En su adolescencia, Azul solía escaparse del castillo para recorrer las calles del pueblo. Fue allí donde conoció a hombres y mujeres de todo tipo. Cazadores, leñadores y pescadores, que abandonan las murallas del reino y arriesgaban su vida para traer provisiones al resto de los ciudadanos. Granjeros, que se levantaban todas las mañana para cultivar sus cosechas y alimentar sus animales. Artesanos, que trabajaban con madera, arcilla o lana para fabricar diferentes elementos que los ciudadanos de Winterberg pudieran utilizar, tales como abrigos, recipientes o mesas. También conoció las labores que realizaban los herreros, hombres fornidos que trabajaban junto al fuego para fundir metales y crear piezas valerosas. Las costureras, le enseñaron a Azul a coser; las cocineras, a preparar los mejores guisos.

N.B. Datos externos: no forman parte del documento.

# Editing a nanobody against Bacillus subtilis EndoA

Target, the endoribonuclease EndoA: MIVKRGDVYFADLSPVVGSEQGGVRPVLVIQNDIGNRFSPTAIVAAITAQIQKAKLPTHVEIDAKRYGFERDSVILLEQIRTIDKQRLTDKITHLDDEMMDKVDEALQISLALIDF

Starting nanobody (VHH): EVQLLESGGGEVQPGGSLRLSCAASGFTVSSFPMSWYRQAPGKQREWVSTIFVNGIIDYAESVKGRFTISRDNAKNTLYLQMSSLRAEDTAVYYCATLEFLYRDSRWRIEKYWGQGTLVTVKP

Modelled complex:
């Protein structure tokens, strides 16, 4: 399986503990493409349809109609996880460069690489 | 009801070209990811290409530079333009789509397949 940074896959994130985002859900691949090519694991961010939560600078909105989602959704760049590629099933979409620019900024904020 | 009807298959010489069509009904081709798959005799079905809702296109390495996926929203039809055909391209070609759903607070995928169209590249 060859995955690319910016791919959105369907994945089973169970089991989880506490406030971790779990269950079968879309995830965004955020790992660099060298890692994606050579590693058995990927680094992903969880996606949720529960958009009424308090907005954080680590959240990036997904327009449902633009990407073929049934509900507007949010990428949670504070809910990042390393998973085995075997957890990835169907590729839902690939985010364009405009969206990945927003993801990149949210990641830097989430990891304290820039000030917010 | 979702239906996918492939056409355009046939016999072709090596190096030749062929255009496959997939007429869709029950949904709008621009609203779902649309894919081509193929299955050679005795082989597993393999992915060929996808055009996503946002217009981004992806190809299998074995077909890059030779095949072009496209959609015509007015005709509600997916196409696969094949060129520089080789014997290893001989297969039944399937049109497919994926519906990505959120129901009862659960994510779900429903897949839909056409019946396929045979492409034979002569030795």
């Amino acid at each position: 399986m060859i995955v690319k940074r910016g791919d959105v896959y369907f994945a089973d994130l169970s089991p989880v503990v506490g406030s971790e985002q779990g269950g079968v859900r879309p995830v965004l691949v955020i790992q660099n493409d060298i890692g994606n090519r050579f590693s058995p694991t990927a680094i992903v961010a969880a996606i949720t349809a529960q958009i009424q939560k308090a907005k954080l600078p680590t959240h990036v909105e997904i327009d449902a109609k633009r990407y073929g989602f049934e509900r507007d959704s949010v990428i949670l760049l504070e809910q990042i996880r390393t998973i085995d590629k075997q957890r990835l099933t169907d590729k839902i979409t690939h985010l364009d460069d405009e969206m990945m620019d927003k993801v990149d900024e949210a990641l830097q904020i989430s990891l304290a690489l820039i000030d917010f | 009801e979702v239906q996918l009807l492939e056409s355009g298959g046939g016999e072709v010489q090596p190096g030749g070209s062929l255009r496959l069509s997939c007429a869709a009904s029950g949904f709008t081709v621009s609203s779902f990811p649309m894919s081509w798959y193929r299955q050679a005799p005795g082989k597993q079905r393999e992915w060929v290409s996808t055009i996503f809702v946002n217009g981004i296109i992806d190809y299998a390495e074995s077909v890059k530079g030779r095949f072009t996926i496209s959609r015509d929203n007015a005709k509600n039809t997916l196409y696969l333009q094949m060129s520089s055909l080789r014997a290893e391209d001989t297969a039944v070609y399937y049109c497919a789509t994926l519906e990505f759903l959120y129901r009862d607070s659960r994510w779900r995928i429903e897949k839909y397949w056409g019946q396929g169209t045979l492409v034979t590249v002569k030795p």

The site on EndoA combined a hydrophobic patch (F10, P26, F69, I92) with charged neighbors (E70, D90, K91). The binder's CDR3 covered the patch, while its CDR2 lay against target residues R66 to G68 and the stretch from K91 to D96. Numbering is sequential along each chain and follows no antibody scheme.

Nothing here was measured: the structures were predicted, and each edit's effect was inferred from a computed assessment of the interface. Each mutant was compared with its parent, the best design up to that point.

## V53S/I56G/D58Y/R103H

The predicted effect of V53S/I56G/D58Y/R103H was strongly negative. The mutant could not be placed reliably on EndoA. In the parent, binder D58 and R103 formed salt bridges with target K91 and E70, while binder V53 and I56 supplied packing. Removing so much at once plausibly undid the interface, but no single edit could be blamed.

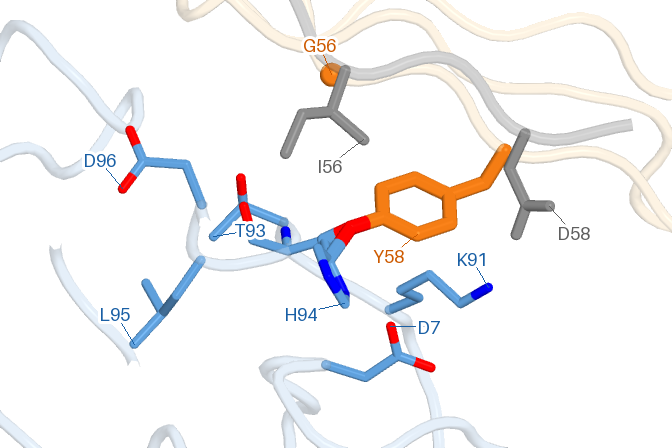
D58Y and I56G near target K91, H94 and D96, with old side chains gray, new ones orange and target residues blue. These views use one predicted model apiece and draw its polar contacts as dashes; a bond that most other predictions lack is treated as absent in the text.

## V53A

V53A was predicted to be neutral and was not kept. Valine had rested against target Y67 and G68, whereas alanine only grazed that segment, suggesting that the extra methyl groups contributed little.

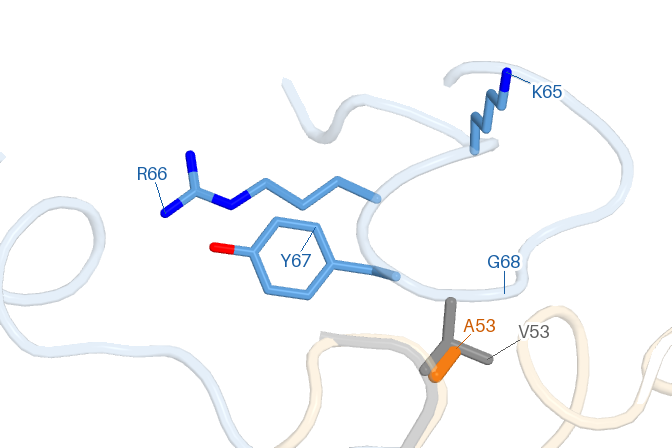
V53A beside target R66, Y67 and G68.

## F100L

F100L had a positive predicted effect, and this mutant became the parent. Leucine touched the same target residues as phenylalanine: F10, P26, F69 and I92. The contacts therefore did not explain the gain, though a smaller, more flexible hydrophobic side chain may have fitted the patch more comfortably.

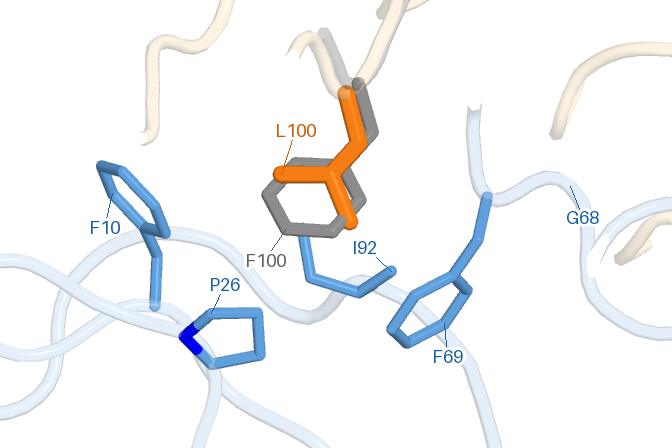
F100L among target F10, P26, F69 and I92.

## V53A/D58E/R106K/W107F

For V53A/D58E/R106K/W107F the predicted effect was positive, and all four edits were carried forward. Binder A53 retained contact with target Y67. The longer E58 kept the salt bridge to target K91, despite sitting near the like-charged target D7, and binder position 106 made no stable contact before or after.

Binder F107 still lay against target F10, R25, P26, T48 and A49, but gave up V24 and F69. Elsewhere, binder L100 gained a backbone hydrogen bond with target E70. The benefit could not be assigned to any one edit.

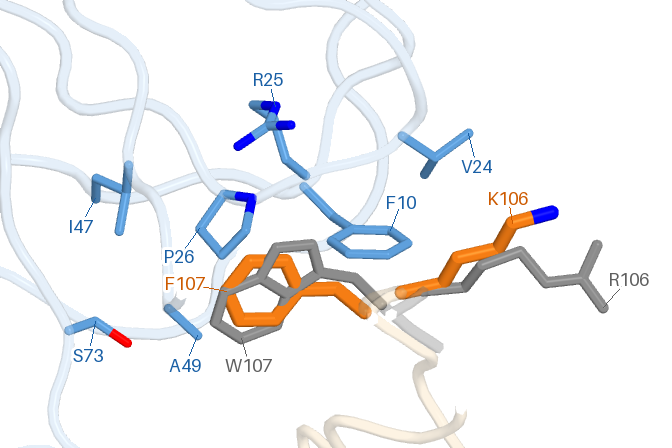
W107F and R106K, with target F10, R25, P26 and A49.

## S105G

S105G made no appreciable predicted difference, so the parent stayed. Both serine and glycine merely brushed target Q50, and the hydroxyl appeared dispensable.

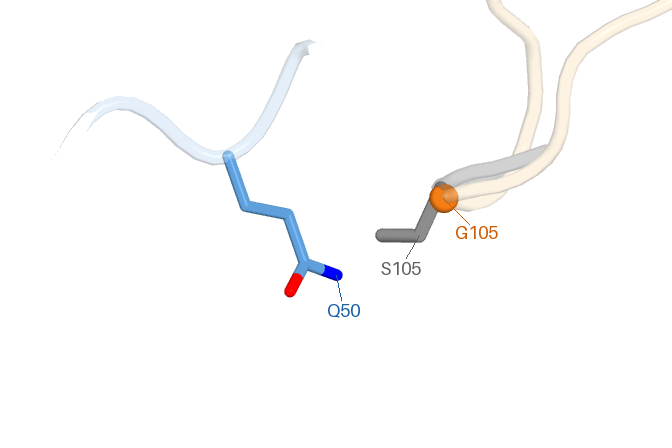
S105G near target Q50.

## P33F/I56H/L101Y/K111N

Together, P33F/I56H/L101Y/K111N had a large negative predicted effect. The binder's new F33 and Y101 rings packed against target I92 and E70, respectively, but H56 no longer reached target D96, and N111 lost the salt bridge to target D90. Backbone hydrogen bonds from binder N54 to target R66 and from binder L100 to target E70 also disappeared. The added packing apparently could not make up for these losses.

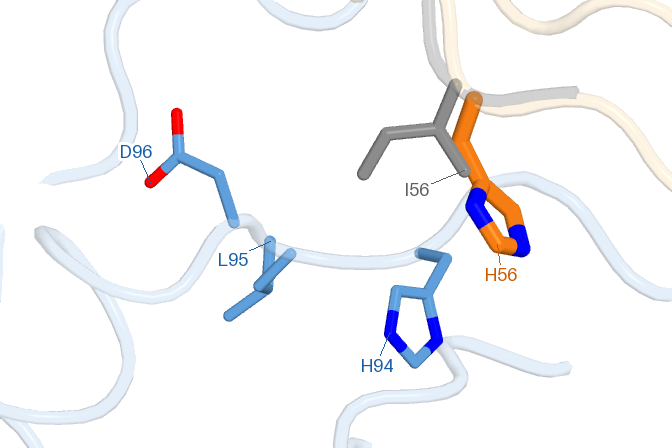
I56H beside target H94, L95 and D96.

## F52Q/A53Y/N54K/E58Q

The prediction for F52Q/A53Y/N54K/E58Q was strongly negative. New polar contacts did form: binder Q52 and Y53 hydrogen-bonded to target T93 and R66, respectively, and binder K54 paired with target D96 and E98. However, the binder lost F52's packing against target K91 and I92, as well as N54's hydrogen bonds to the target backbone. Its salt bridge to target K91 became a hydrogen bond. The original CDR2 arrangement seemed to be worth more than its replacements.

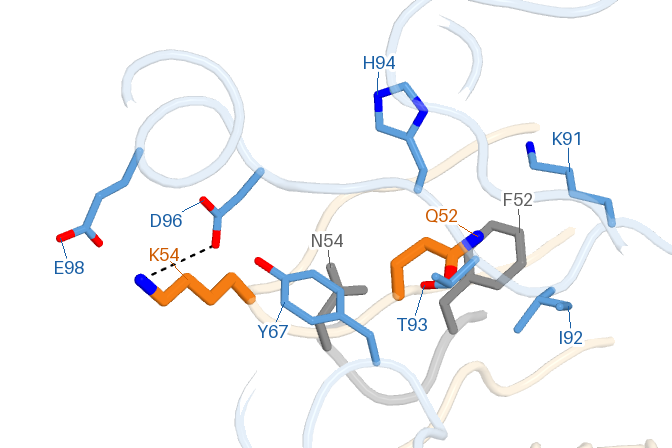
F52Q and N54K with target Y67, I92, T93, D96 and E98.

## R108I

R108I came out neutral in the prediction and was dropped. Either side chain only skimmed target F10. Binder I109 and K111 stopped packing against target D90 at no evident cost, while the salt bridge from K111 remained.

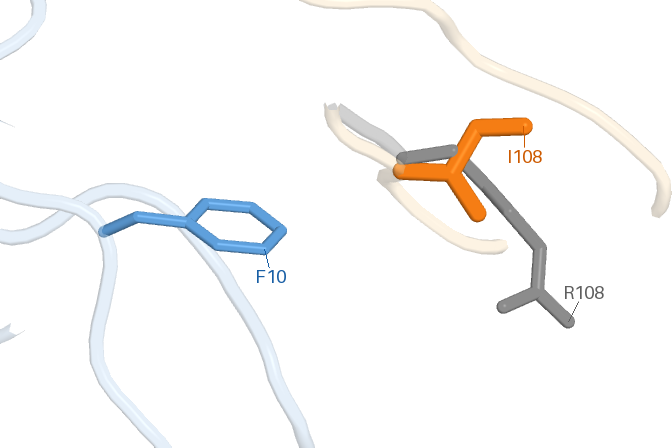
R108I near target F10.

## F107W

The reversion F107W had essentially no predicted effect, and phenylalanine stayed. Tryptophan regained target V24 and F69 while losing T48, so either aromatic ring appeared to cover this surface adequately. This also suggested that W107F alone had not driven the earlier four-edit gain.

Cada vez que Azul ponía un pie fuera del palacio, una avalancha de fanáticos se abalanzaba sobre ella con desesperación. Las mujeres querían ser tan bonitas como ella; los hombres admiraban su belleza y su carisma; los ancianos buscaban nuevas anécdotas para contarles a sus nietos; las niñas solían imitarla y jugaban entre ellas a ser princesas; y los niños soñaban con ser sus próximos caballeros.

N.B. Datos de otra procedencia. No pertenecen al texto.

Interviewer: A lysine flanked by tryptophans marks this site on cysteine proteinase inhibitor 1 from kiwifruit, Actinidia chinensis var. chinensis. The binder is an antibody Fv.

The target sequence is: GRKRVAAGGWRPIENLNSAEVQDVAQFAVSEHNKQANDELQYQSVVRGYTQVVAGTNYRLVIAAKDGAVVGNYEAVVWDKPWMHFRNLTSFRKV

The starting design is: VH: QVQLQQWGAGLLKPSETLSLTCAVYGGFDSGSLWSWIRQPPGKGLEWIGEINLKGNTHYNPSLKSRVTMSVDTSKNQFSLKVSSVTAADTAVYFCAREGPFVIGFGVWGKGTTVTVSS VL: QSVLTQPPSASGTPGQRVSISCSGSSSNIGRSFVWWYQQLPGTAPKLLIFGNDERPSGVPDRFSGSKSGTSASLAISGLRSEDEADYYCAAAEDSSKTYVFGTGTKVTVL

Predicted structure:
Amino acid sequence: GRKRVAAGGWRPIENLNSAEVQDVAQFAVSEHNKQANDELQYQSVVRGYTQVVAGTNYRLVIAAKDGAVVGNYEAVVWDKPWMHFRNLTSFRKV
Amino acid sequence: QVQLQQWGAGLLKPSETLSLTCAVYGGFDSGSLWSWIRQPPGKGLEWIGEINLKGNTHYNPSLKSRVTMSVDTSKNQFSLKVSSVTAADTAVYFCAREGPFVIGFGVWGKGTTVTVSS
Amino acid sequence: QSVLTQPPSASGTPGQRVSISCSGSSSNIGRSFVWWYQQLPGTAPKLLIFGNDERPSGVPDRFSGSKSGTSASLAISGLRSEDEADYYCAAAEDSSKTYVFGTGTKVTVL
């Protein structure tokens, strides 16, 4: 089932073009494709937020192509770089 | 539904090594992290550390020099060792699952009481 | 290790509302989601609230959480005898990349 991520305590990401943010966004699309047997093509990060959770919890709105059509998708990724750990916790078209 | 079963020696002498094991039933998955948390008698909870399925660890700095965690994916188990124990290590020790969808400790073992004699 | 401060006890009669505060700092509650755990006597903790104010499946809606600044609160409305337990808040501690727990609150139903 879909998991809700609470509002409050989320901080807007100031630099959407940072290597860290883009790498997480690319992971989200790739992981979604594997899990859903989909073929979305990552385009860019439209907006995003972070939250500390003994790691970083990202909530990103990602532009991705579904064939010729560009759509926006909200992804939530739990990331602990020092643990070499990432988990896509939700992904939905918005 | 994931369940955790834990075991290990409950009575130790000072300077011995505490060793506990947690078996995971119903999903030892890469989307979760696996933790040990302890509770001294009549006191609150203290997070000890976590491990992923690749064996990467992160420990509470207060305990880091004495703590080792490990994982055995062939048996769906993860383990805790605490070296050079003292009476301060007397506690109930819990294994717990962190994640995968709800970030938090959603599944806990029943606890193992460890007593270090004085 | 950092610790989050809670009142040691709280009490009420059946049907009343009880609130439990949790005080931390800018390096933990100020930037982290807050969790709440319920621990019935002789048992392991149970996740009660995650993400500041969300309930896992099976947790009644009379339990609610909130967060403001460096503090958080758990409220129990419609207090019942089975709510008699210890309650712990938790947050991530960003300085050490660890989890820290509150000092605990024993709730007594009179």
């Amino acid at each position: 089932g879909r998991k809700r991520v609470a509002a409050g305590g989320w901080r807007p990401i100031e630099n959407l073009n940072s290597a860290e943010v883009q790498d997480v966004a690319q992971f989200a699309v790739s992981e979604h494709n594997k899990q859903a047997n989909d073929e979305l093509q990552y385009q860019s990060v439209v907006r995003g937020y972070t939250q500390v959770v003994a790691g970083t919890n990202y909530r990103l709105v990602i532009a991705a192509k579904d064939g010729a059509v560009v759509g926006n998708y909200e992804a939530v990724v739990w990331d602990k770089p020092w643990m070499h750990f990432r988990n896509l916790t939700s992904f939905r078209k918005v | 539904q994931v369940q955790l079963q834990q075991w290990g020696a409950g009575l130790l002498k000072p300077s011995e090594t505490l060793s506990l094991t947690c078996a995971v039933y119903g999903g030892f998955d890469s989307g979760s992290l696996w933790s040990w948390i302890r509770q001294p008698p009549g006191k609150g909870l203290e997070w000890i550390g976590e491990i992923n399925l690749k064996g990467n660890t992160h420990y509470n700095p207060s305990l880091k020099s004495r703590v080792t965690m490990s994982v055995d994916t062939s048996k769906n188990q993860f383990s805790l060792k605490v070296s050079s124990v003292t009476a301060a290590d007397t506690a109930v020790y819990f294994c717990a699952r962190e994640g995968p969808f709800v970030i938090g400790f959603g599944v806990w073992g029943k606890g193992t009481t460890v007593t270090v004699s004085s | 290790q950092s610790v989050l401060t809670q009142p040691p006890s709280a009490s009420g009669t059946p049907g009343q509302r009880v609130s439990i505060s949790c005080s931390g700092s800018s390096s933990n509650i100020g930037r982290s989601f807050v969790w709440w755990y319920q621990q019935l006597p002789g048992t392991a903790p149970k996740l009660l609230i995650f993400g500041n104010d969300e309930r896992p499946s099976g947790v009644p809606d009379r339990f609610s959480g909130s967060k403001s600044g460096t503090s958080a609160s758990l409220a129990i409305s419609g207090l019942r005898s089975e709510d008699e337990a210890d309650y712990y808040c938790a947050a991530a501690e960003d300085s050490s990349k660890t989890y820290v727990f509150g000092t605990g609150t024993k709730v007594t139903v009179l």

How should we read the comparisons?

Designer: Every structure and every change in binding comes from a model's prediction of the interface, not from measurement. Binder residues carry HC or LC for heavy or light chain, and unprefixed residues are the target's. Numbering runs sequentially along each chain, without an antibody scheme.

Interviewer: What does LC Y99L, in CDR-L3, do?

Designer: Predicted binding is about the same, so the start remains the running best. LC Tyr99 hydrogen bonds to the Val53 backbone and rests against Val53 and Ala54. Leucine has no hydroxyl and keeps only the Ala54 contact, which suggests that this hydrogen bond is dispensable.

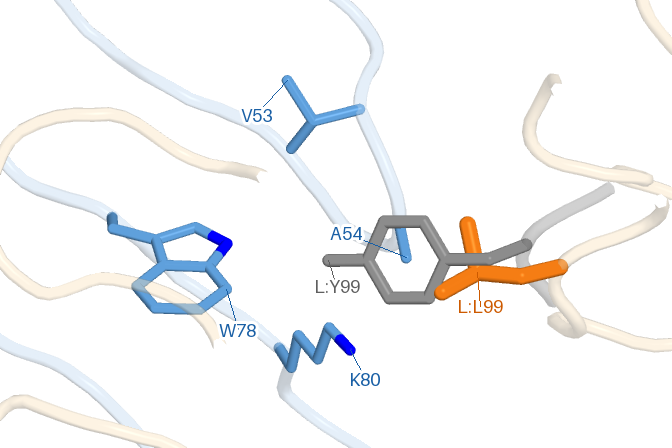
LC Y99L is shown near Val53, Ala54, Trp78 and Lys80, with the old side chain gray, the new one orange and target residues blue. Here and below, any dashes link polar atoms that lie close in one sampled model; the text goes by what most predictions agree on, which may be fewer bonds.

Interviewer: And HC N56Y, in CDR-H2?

Tal era el furor, que se designó una brigada especial a cargo de la seguridad de la princesa. Eran ellos los responsables de que a Azul no le sucediera nada malo mientras caminaba por las calles del reino.
Azul comenzó a ganar popularidad entre los pueblerinos y cuando cumplió los dieciocho años, estaba claro que la mayor parte de los ciudadanos de Winterberg preferían a la joven princesa por sobre el viejo Rey.
Los rumores se empezaron a extender por las calles del reino. Las mujeres chismoseaban en las entradas de los negocios, los hombres cuchicheaban en los bares. Se decía que las capacidades del Rey para manejar el reino eran cada vez más limitadas y todos opinaban que pronto debería abdicar, y pasarle la corona a su hija.
Estas ideas se incrementaron cuando el invierno volvió a gritar a Winterberg. Tal y como había pasado dieciocho años antes, el otoño finalizó con un gusto amargo en el reino. La aspereza del invierno complicó la producción de alimentos y el intercambio de bienes entre reinos. Comenzaron a haber casos de ciudadanos que morían de frío y hambre.